Leviticus Chapter 15
Laws concerning men and women who have a bodily discharge are now given to Moses and Aaron. Any bodily discharge makes that person unclean, anything he sits on, anyone who touches him at this time and anything or anyone that he touches will be unclean. If he touches a clay pot, it must be broken. Anything wooden can be rinsed with water and it will be clean. If a person touches this person or anything that he sits on he must wash his clothes and he must wash himself with water and wait until evening before he is clean.
From the time that the discharge ceases, the person must count off seven days for his ceremonial cleansing. On the seventh day, he will then wash himself and his clothes with fresh water and he is clean. On the eighth day he will bring two doves or two young pigeons to the entrance to the Tent of Meeting and give them to the priest who will offer one for a sin offering and the other for a burnt offering. In this way, atonement is made to Jehovah for him because of his discharge.
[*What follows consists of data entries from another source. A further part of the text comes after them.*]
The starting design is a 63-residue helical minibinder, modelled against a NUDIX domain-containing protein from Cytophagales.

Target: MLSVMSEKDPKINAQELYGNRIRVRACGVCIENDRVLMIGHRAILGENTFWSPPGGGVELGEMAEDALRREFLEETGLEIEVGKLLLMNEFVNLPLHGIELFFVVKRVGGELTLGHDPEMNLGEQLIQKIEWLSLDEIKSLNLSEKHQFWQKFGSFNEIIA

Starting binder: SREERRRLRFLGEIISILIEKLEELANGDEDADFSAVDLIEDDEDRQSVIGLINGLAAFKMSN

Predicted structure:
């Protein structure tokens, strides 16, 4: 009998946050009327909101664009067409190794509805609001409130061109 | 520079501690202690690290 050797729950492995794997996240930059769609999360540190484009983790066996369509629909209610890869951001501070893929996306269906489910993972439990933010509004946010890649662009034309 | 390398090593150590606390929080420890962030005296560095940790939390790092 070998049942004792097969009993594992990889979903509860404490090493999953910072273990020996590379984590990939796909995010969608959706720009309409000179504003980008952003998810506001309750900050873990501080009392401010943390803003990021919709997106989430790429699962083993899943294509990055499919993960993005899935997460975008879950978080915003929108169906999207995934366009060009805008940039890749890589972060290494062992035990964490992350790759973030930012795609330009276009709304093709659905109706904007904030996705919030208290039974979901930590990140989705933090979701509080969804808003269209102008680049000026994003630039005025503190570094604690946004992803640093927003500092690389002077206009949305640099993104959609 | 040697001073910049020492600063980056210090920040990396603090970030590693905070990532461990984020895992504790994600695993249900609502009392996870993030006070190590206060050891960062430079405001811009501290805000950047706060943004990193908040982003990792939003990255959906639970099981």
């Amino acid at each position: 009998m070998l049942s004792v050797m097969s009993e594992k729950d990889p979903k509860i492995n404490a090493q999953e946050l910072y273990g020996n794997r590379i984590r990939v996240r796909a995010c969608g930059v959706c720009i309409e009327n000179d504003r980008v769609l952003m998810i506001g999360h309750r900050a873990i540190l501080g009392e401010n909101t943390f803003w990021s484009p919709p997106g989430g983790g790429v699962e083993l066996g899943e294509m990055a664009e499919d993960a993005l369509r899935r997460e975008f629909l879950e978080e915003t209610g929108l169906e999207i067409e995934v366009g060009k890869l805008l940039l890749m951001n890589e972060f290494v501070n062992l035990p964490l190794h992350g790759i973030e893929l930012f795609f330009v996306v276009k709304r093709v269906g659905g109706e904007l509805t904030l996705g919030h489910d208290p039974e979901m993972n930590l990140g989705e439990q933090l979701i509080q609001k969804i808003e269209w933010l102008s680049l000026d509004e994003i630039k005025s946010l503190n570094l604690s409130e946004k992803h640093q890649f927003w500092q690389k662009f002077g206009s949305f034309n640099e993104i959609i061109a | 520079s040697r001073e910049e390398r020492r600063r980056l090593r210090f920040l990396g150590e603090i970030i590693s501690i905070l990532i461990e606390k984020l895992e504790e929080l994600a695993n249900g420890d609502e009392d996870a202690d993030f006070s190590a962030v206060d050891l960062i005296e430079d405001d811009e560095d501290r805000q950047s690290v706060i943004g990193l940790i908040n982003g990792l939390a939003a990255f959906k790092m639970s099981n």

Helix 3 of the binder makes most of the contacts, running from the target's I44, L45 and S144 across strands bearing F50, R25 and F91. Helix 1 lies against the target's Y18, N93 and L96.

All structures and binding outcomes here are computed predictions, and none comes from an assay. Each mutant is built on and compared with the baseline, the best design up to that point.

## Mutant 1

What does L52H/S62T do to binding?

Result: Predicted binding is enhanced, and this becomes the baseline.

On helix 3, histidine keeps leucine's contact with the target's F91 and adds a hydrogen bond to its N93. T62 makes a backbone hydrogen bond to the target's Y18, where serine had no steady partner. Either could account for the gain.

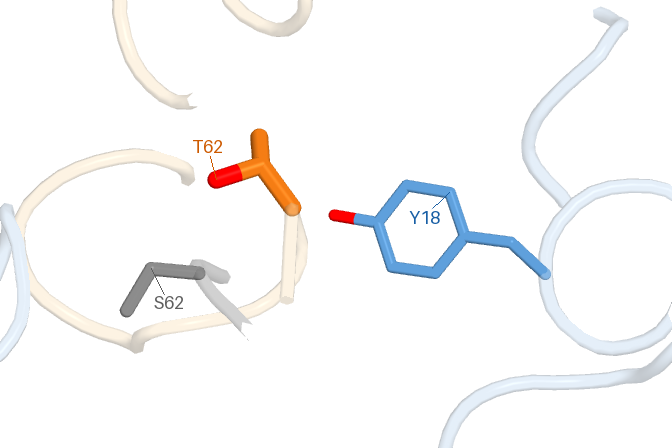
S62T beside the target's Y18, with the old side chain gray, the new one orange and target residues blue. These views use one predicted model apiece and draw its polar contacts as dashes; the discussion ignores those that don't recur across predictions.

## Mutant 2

Whenever a man and a woman had sexual intercourse both had to bathe with water afterward and they would remain unclean until the evening.
When a woman had her monthly period she would be ceremonially unclean for seven days. Anyone touching her during this time would be unclean and anything that she sat on or lay on would be unclean. If a man lies with her during this time he will be unclean for seven days. If she has a discharge or flow of blood beyond her regular monthly period, she is unclean for as long as this discharge continues. Anything that she sits on or lies on will be unclean and anyone touching these will be unclean and must wash his garments and bathe with water and he will be unclean until evening.
When the discharge ceases, she is to count off seven days and she will be ceremonially clean at the end of this period. On the eighth day, she is to bring two doves or two young pigeons to the priest who will offer one as a sin offering and the other as a burnt offering that she may be atoned for before Jehovah due to her discharge.
Leviticus 15:31 says:
"Thus you shall keep the sons of Israel separated from their uncleanness, lest they die in their uncleanness by their defiling My tabernacle that is among them." (NASV)
This proved to be an important point because Israel must remain clean before Jehovah since His "Tabernacle" was dwelling among them. If they failed to do this, and would defile God's Tabernacle, then they would have to die in their uncleanness. Again, we can see the correspondency with the nation of Jehovah's Witnesses in their "defiling" of God's Tabernacle among them. Again, they face the same identical punishment that ancient Israel faced, if not completely repentant.
Leviticus Chapter 16
This chapter is closely associated with chapter 10 because of the statement made at the beginning of it. Jehovah spoke these words to Moses after the two sons of Aaron died while approaching Jehovah inappropriately. Since the information given to Moses has to do with the procedure for the Day of Atonement when the high priest entered the Most Holy, it is believed that Aaron’s sons may have attempted to enter the Most Holy without being given permission to do so. Since they had not been given any instruction directing them on the proper procedure for entering the Most Holy, they should have waited for such from Moses. Jehovah now clearly delineates these instructions for Aaron. The outlined procedure is to be followed on the Day of Atonement only. Aaron is not to enter the Most Holy whenever he chooses because Jehovah appears there in the cloud over the atonement cover.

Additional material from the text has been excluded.